In 373 patients with HFRS, 115 patients combined bacterial co-infection (37 patients in severe group and 78 patients in mild group). The incidence of secondary bacterial co-infection of patients in the hospital was 30.8%, generally occurring on days 7–10 of the virus infection. The level of serum ferritin in patients with bacterial co-infection was significantly higher than that in patients with non-bacterial co-infection. The median serum ferritin level in 115 patients with bacterial co-infection [2,799.0 ng/ml (range 1,542.8–5,941.7 ng/ml)] was higher than that in 258 patients with non-bacterial co-infection [807.85 ng/ml (range 515.1–1,358.8 ng/ml)] (p < 0.001, Table 3). The AUC value of serum ferritin for predicting bacterial co-infection was 0.54 (95% CI 0.477–0.602, p = 0.214).

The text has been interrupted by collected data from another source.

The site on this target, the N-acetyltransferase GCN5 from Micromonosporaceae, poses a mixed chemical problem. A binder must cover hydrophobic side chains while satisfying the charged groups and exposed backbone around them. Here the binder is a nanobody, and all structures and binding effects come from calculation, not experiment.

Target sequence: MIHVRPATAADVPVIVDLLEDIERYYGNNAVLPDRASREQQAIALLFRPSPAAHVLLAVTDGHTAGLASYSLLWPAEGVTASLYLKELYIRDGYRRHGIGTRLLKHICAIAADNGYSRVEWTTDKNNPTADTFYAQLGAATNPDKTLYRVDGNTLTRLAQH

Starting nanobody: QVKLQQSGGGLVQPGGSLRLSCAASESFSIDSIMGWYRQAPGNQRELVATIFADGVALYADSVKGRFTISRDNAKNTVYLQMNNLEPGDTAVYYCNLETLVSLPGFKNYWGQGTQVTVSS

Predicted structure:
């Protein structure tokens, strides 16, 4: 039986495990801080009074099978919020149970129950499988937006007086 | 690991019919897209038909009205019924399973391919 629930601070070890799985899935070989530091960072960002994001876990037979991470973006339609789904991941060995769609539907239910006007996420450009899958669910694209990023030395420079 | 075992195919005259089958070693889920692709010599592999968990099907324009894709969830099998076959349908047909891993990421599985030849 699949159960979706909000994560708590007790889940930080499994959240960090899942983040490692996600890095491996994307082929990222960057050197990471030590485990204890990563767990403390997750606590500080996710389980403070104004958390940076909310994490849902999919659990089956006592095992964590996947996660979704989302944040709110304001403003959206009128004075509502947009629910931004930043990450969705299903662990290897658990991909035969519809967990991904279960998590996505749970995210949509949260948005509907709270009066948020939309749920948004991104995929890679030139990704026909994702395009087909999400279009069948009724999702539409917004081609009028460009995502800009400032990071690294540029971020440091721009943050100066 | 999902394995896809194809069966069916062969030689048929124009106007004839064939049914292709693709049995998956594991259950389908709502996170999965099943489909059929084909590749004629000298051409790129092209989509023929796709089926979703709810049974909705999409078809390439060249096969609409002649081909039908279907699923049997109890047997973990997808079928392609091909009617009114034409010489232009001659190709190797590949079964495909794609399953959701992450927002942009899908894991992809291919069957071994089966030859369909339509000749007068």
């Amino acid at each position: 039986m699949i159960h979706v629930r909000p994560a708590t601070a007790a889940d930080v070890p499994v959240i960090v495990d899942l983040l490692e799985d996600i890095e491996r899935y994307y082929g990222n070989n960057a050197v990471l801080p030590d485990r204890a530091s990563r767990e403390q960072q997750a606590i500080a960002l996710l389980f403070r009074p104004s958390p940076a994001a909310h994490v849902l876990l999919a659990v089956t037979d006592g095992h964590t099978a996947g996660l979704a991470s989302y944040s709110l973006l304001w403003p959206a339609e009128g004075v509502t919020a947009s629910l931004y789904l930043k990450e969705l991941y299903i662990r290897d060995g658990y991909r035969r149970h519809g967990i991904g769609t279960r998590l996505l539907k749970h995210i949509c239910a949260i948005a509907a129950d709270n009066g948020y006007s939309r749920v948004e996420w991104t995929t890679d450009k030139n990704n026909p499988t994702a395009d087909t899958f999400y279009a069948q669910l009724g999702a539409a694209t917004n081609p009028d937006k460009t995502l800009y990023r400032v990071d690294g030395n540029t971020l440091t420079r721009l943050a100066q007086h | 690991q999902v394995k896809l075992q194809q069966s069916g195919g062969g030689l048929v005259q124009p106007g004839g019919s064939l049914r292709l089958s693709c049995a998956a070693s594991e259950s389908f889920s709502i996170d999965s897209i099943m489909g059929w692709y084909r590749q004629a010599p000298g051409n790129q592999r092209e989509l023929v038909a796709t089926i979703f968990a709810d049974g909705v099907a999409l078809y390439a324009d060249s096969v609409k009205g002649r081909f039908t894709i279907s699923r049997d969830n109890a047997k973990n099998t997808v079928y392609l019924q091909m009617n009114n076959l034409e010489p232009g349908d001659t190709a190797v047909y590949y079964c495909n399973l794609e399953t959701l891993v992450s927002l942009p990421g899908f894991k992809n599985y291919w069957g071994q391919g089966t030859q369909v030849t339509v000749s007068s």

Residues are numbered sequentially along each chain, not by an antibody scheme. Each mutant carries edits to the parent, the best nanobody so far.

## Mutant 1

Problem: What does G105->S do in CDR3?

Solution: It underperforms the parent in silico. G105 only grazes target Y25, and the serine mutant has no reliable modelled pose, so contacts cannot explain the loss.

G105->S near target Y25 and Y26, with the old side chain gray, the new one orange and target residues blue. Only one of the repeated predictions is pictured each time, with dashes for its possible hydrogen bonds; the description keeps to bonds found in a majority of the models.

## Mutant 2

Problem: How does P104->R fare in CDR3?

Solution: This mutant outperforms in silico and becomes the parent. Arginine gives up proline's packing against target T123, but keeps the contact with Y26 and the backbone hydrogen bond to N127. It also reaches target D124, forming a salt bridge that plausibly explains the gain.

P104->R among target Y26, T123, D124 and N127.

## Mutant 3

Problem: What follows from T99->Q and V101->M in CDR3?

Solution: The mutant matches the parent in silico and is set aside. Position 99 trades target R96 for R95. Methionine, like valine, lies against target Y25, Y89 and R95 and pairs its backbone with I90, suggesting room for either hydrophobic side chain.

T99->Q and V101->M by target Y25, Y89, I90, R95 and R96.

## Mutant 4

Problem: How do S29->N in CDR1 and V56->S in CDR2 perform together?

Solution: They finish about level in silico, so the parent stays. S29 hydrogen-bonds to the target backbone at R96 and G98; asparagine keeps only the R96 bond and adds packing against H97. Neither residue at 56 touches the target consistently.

Procalcitonin and CRP in patients with bacterial co-infection were significantly higher than those in patients with non-bacterial co-infection (both p < 0.001, Table 4). The median PCT and CRP levels in 115 patients with bacterial co-infection [2.09 ng/ml (range 0.99–3.6 ng/ml) and 43.2 mg/l (range 20.5–75.3 mg/l)] were higher than those in 258 patients with non-bacterial co-infections [0.99 ng/ml (range 0.63–2.00 ng/ml) and 26.4 mg/l (range 14.2–46.3 mg/l), respectively, both p < 0.001] (Table 4). The AUC values of PCT and CRP for predicting bacterial co-infection were 0.527 (95% CI 0.464–0.589, p = 0.401) and 0.588 (95% CI 0.525–0.652, p = 0.005), respectively (Figure 2 and Table 5). These results showed that CRP can be used as a potential biomarker to predict bacterial co-infection in patients with HFRS.

TABLE 4

Table 4. Demographics and clinical and laboratory data at admission in the patients with and without bacterial infection*.

FIGURE 2

Figure 2. Receiver operating characteristics curve showing the performance of serum ferritin as a predictor of bacterial co-infection. The AUC of serum ferritin = 0.540, the AUC of PCT = 0.527, and the AUC of CRP = 0.588, only p_CRP < 0.01.

TABLE 5

Table 5. Predictive values of parameters for the bacterial infection of HFRS*.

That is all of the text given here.